The railway was recently strengthened as the Suez Canal was closed.
Chinese investment supports 23,000 jobs in the German state of North Rhine-Westphalia, which is located in Duisburg and the industrial hub of Ruhr, while Chinese Economy Minister Andreas Pinkward has invested in more than 1,000 local companies in China.
In the Belgian city of Liege, which has seen a decline in the steel industry, air cargo has risen by 50% in the two years since Chinese e-commerce company Alibaba chose the city as its hub, partly due to lower price competitors in China. Europe, according to Stephen. Verhaeuslt manages the airport sales department.
“Every month in 2020 was a record and now in 2021 we are growing at 20% per annum,” he said.
With the support of the Belgian authorities, the airport was connected to the quiet railway station and created a customs area. Six trains now operate between Liege and China, the first specialized e-commerce service between the Yangtze Delta region of China, Central Asia and Europe.
That is all until Ali Baba completes the construction of the new center. If other Chinese companies want to use it, Mr Verhaselt expects cargo to reach two million tonnes a year over the next four years, comparable to Paris Charles de Gaulle Airport and Frankfurt International Airport.
The expansion of the airport has created about 1,000 jobs in a region with the highest unemployment rate in the last two years. The Belgian Postal Service and other non-Chinese companies are increasingly using the new railroad. Flights and trains returning to China carry powdered milk, leather goods, European products including salmon and cheese. The plane that had returned empty is now 80% full.
Mr Verhaeld said the railroad to China was one of the requirements Alibaba had when choosing its European hub. “Belt and Road is a success story in the league because of Ali Bob,” he said.

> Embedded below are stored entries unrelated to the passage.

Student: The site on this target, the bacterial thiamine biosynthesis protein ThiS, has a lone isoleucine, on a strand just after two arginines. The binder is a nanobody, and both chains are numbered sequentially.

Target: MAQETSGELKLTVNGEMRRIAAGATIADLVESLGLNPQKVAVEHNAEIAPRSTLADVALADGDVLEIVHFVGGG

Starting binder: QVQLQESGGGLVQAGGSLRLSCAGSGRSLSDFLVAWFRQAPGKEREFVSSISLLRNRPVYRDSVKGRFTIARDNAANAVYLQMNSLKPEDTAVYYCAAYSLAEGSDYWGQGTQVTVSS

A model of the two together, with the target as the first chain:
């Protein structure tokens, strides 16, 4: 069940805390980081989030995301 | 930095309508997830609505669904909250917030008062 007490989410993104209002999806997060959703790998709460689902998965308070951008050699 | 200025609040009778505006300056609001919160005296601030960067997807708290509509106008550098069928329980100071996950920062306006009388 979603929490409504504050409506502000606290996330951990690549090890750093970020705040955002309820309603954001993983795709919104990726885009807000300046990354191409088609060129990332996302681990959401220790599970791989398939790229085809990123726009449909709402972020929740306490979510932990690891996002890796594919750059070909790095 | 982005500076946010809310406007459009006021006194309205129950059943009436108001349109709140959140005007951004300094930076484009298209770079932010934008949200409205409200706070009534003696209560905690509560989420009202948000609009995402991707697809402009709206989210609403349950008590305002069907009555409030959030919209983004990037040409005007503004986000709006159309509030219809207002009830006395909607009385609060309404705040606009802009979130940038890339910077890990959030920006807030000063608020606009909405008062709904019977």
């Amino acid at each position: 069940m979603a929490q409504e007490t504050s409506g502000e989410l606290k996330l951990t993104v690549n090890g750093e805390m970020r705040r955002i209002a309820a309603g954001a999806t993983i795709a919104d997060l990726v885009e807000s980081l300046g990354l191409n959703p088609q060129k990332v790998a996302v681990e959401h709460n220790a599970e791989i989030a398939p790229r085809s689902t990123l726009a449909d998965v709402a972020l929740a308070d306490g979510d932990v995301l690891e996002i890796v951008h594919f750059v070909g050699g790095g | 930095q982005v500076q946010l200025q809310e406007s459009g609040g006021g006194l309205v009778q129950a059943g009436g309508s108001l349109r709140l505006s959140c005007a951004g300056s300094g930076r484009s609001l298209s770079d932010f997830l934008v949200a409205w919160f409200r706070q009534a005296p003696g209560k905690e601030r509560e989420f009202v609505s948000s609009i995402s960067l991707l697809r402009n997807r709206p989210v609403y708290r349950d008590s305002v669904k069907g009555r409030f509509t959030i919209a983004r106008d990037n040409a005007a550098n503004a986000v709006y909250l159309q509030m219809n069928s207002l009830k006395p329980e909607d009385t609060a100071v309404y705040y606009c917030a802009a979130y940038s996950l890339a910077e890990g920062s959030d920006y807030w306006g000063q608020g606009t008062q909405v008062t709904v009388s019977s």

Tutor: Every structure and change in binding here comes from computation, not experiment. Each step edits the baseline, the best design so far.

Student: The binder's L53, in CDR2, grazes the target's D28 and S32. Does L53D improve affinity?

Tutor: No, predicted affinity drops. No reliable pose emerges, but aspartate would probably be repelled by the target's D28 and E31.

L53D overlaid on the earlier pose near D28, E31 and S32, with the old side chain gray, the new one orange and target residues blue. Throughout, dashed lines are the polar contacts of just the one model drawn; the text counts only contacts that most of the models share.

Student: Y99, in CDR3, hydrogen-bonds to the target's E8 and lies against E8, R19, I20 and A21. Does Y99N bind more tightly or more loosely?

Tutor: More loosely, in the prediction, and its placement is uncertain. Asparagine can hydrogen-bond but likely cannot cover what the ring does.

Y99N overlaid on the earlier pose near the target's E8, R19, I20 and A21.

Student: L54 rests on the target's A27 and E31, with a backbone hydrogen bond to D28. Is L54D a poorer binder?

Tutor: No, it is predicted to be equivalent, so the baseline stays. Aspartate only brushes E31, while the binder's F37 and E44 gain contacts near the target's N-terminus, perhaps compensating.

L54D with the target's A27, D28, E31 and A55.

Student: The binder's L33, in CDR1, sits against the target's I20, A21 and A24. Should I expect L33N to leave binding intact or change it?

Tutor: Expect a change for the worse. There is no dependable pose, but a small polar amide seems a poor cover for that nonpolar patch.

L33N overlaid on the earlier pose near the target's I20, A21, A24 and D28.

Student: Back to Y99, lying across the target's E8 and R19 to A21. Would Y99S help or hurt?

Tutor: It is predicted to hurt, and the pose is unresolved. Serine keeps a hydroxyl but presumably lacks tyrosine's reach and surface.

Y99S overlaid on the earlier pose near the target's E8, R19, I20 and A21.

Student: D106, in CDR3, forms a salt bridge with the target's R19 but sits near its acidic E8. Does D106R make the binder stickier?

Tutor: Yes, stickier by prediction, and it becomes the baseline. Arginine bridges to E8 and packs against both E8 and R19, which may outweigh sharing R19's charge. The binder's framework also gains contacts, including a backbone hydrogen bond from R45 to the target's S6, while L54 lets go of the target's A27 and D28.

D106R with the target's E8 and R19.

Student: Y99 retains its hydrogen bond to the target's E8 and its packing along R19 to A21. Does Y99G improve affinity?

An Alibaba spokesman said the company was investing 100 100 million, equivalent to $ 119 million, to build a logistics center at Liege Airport, which will be operational this year, under an agreement with the Belgian region of Wallonia.

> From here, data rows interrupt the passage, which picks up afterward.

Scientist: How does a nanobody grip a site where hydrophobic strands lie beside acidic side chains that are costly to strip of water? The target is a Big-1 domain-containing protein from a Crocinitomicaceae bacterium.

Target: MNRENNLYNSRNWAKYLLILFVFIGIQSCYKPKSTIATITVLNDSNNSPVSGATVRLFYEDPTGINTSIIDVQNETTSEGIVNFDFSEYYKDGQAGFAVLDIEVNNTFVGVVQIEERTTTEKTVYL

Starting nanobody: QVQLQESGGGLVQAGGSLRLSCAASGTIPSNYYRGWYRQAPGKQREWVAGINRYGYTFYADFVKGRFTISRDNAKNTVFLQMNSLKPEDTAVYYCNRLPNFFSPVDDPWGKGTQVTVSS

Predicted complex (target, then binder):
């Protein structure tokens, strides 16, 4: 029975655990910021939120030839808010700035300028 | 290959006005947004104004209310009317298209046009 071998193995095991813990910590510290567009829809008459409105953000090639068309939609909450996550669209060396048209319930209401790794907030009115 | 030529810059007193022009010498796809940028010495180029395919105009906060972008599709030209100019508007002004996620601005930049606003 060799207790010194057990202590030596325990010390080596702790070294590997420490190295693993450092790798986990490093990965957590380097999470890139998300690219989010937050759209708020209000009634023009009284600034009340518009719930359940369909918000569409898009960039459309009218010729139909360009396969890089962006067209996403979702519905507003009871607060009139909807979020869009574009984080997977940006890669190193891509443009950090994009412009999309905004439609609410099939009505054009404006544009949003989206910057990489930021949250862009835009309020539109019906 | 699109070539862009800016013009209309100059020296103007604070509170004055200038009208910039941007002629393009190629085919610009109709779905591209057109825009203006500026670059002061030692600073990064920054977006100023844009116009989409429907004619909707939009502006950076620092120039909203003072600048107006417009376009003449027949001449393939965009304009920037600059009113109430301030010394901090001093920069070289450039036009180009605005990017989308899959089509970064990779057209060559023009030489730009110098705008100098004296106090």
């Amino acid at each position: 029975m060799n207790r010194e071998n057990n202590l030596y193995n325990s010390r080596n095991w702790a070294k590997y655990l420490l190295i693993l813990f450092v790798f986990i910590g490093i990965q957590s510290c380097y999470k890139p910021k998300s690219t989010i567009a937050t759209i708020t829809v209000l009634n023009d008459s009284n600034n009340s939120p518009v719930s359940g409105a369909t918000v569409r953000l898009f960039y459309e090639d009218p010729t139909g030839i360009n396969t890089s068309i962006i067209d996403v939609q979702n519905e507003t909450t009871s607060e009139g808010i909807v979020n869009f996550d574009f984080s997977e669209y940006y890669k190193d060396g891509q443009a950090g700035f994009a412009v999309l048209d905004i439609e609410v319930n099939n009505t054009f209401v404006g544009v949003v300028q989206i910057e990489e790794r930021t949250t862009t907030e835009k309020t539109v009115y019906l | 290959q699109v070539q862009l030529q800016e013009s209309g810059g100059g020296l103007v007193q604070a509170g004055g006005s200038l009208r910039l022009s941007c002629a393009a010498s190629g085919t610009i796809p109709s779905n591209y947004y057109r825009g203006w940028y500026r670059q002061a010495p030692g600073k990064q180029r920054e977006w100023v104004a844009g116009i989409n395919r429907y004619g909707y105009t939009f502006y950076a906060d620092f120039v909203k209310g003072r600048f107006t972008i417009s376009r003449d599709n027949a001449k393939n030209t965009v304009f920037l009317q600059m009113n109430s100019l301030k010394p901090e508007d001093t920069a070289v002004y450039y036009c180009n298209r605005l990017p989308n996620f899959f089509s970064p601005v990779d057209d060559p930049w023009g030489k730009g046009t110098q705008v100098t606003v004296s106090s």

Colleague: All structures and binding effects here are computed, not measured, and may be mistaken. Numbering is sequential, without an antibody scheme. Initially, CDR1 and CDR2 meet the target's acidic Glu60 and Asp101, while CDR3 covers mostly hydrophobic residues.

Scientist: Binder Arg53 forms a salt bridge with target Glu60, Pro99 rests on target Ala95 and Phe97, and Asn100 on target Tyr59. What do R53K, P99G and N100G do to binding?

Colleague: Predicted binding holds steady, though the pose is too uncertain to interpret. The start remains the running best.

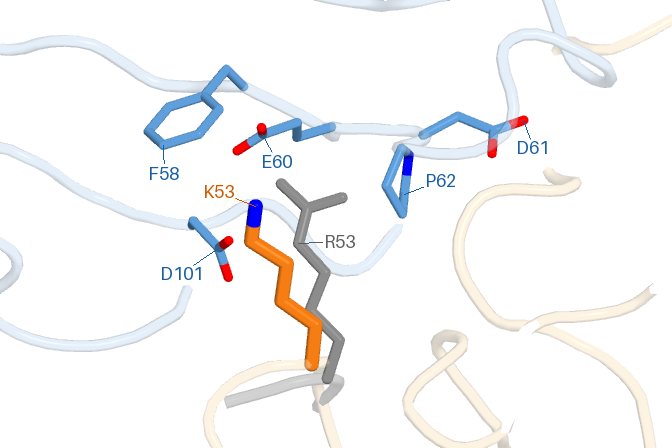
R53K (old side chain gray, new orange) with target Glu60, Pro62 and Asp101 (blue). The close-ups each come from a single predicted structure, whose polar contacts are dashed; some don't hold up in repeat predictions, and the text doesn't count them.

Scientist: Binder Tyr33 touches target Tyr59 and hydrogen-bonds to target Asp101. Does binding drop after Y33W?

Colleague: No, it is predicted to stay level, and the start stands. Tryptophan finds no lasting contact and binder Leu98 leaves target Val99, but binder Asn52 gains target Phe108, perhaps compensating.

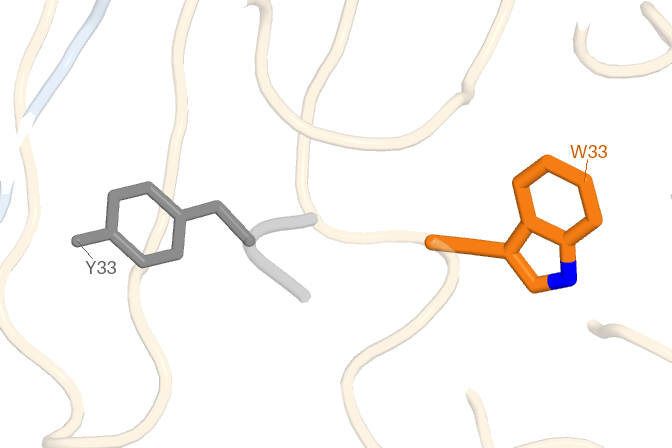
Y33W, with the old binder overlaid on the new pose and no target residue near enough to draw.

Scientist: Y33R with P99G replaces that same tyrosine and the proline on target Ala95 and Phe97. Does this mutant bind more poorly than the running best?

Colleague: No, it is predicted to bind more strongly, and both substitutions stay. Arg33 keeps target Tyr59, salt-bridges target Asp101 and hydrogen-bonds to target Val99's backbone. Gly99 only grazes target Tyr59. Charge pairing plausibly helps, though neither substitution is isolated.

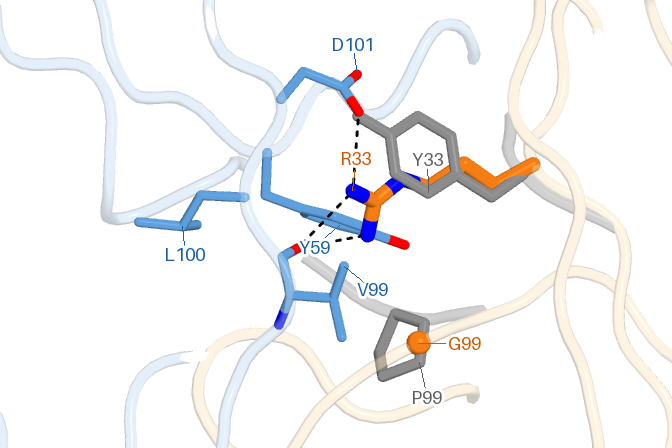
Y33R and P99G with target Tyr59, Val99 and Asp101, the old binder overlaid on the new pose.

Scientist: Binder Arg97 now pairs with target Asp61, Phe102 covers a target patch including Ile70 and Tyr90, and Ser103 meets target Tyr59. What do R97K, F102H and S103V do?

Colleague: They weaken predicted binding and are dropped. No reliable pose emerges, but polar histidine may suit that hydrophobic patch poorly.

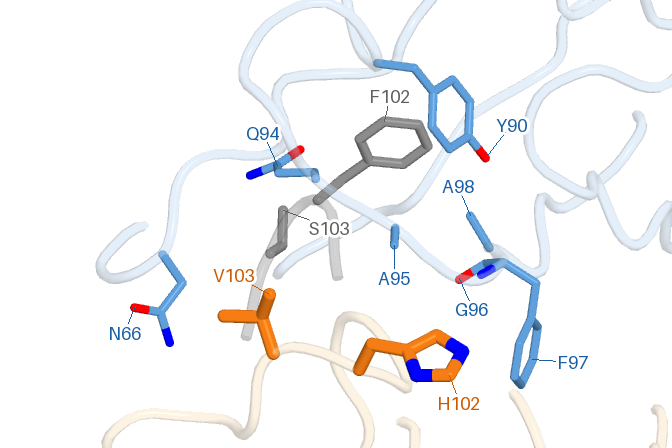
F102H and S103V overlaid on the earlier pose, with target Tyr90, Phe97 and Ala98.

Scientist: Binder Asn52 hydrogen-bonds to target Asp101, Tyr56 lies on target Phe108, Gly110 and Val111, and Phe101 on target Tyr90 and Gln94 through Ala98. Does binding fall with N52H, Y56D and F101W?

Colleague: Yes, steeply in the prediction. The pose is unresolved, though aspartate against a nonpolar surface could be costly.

Alexander Alban, managing partner of German machine parts manufacturer Walter Shimmel GmbH, said Express Rail offers a decisive advantage to Chinese manufacturers competing in Europe. Italian merchants claim that the Chinese were expelled from the German industrial supply chain and that they can now move heavy industrial goods to the heart of Europe quickly and cheaply.
In January and February, Chinese exports to the EU increased by 63% year-on-year, while imports from Europe increased by 33%.

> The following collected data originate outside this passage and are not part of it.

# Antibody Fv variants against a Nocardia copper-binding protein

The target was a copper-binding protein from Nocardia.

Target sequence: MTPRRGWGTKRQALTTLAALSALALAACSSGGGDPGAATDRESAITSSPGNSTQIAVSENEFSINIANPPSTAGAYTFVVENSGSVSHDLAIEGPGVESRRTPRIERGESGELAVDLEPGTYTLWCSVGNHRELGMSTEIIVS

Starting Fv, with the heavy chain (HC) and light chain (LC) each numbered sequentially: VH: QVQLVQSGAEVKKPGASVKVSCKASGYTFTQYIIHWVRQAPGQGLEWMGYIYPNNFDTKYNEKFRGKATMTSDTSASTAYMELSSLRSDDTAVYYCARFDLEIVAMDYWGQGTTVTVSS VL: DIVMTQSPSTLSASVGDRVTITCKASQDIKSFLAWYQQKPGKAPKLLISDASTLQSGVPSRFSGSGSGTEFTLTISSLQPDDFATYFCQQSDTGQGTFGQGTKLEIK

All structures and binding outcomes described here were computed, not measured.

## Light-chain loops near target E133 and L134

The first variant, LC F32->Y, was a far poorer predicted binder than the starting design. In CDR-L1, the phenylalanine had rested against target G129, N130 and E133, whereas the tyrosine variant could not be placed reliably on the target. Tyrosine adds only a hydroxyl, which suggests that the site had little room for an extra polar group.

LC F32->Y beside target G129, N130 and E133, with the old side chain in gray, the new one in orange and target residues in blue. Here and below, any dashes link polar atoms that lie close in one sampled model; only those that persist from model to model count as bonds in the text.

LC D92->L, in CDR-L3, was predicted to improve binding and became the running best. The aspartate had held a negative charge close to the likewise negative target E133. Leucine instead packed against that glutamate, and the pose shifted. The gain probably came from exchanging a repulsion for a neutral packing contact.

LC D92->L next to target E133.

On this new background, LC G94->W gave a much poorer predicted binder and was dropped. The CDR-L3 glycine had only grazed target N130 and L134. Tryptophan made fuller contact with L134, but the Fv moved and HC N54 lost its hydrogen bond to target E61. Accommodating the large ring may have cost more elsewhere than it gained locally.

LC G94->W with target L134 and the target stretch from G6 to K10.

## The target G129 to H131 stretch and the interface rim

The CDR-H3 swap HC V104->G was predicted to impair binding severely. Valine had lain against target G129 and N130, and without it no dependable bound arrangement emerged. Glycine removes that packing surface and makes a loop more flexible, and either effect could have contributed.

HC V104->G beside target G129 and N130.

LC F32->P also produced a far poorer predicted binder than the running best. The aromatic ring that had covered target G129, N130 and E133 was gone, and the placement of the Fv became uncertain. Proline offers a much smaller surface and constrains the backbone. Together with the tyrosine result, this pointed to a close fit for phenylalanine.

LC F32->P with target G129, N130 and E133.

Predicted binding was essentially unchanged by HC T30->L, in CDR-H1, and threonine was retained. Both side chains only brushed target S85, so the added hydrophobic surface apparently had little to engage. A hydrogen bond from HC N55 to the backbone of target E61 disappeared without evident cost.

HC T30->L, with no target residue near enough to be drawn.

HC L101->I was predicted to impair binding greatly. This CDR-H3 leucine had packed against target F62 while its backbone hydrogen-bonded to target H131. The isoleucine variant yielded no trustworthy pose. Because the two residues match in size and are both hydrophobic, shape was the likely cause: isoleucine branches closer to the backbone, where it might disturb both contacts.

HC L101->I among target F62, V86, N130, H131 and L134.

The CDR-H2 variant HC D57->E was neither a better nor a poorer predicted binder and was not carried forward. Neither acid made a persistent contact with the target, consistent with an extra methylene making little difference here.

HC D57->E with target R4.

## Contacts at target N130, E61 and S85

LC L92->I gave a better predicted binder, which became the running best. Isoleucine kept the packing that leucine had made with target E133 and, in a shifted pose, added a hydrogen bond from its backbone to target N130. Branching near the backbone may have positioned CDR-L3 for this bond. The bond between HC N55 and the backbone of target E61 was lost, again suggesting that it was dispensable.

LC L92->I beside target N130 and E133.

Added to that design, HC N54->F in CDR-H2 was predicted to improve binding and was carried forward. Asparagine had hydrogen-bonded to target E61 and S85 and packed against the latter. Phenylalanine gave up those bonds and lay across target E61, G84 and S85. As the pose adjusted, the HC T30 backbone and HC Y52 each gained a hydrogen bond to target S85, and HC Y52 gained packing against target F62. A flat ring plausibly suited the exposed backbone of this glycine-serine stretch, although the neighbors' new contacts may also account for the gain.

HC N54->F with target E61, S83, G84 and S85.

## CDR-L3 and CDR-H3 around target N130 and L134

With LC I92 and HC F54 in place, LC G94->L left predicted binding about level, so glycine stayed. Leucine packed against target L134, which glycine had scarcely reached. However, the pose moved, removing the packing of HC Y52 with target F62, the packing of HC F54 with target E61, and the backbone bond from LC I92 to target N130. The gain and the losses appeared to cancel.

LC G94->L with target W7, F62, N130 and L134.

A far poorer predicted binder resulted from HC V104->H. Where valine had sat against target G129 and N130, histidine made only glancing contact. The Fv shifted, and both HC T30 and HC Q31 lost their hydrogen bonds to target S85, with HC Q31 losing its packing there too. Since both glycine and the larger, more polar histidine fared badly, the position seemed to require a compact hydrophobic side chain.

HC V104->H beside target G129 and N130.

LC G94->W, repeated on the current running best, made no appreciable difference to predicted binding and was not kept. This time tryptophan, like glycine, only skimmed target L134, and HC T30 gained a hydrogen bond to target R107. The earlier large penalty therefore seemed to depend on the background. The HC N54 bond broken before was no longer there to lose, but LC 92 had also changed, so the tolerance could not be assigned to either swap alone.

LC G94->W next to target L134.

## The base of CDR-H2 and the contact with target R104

However, tension prevails. According to a source familiar with the matter, US officials recently warned German officials about China’s plans to expand its operations in Duisburg. In Portugal, where Chinese companies are considering building a port terminal for containers, the US ambassador recently warned that Portugal should choose between the US and China.
Chinese investment in Piraeus, near Athens, has helped transform Greece’s main port from economic stagnation into Europe’s fourth busiest port over the past decade.
Casco, which controls the port, is proposing to build a fourth container terminal, which will allow it to double trade again, comparing Piraeus to European ports such as Hamburg.
Nectarios Diminopoulos, spokesman for the Prius Port Authority, said ten trains a week were building the new railway line connecting Prius Port to Eastern European markets, including the Czech Republic, carrying 100,000 containers a year.
Greece has not yet approved Cosco’s expansion plans. Greek officials have complained that the Chinese company has benefited the most. But after Cosco announced last month that it would build a playground for locals, Byrus mayor Ionis Morales expressed confidence that the port would soon be better integrated with the city.
This story was published from a news agency feed without editing the text.